[Exercise details] Only lines with the string "against" are wanted. Pull them out of the data.

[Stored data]
= = = = = = =

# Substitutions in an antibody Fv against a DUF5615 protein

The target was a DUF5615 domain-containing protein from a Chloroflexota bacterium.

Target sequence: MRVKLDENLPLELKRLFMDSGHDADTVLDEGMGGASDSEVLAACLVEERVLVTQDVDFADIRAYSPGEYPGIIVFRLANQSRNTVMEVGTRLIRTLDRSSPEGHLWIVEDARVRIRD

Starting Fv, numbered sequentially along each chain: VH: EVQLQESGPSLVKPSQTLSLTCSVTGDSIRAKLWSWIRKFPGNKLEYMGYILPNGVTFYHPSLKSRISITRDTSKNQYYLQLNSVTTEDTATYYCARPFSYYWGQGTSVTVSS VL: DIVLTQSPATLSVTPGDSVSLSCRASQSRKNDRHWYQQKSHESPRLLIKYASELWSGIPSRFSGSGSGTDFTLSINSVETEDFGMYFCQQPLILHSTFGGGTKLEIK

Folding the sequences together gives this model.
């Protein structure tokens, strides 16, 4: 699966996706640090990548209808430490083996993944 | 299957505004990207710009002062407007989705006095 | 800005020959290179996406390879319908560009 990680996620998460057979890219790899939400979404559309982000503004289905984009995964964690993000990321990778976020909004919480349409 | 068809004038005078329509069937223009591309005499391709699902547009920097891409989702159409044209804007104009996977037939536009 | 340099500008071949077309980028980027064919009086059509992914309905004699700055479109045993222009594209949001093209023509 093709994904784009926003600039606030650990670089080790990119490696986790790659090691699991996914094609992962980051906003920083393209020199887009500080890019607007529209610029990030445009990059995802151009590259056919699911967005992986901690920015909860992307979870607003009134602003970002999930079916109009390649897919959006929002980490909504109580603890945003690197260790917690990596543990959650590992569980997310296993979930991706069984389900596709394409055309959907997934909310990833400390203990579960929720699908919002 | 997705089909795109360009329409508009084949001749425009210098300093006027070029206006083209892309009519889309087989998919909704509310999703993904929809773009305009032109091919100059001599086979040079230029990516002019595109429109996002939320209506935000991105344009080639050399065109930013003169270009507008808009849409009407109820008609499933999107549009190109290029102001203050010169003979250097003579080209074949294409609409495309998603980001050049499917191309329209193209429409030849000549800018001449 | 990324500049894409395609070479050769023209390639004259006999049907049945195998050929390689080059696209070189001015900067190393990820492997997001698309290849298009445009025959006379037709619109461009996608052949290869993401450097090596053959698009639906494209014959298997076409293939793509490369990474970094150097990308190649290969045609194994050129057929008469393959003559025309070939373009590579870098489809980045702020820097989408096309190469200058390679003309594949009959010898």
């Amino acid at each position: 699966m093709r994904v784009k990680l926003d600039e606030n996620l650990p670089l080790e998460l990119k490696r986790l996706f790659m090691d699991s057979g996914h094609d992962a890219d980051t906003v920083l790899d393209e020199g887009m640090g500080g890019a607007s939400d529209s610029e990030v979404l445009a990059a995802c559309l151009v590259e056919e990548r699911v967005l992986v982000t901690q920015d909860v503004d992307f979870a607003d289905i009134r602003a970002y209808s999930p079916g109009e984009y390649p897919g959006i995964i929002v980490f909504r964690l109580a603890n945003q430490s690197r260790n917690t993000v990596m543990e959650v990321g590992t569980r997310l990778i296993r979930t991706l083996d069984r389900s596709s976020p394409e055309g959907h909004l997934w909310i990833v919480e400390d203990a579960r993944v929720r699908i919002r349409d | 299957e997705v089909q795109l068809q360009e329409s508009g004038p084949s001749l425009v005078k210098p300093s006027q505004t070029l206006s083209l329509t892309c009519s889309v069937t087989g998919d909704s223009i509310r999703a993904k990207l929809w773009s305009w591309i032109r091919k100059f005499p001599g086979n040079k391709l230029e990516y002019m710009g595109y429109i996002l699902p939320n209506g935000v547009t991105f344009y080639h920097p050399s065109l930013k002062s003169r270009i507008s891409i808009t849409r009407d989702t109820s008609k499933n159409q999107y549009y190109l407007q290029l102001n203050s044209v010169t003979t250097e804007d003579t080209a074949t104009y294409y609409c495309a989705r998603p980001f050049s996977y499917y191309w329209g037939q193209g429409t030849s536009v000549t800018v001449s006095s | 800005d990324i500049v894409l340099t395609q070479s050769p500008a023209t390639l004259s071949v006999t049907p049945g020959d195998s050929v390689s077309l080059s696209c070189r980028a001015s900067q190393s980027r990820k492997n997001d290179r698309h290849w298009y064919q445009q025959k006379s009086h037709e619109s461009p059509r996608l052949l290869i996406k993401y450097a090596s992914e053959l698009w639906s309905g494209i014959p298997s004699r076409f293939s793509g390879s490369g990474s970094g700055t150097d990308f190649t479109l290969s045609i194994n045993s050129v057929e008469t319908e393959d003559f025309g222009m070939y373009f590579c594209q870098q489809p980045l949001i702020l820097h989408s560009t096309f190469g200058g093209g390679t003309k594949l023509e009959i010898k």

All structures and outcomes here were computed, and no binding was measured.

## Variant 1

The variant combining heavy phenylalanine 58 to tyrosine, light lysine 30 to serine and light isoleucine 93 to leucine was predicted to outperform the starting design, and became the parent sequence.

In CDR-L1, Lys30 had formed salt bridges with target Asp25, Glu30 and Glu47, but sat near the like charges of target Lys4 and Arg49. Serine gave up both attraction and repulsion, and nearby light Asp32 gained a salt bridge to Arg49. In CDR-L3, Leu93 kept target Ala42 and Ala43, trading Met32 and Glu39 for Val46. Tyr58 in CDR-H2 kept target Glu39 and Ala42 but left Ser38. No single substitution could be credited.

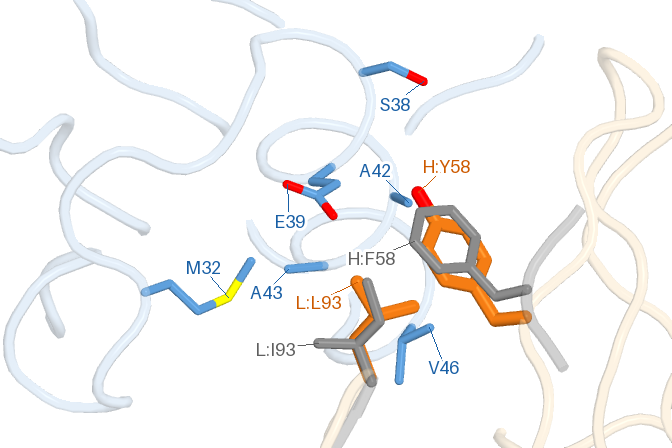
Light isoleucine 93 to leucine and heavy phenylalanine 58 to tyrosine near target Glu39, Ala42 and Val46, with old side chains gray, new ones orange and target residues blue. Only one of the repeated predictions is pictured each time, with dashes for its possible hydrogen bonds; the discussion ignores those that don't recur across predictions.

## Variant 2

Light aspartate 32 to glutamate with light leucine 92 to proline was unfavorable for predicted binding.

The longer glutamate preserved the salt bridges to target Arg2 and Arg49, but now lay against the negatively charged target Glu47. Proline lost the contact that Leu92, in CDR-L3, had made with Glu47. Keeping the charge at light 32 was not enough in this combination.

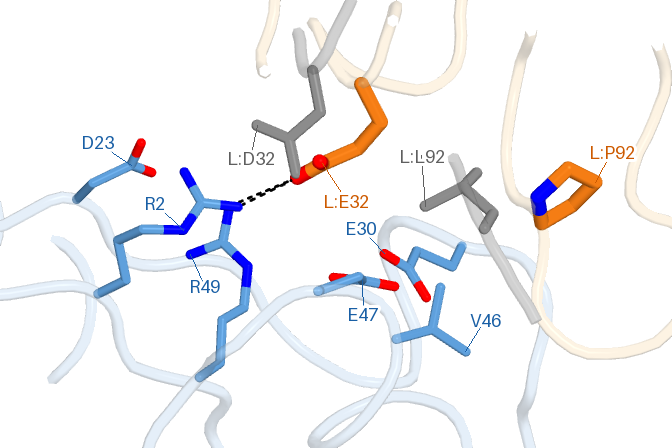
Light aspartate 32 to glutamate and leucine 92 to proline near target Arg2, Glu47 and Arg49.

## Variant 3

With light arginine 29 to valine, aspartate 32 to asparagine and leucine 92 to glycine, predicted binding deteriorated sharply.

= = = = = = =

[Reply to the task]
# Substitutions in an antibody Fv against a DUF5615 protein
The longer glutamate preserved the salt bridges to target Arg2 and Arg49, but now lay against the negatively charged target Glu47. Proline lost the contact that Leu92, in CDR-L3, had made with Glu47. Keeping the charge at light 32 was not enough in this combination.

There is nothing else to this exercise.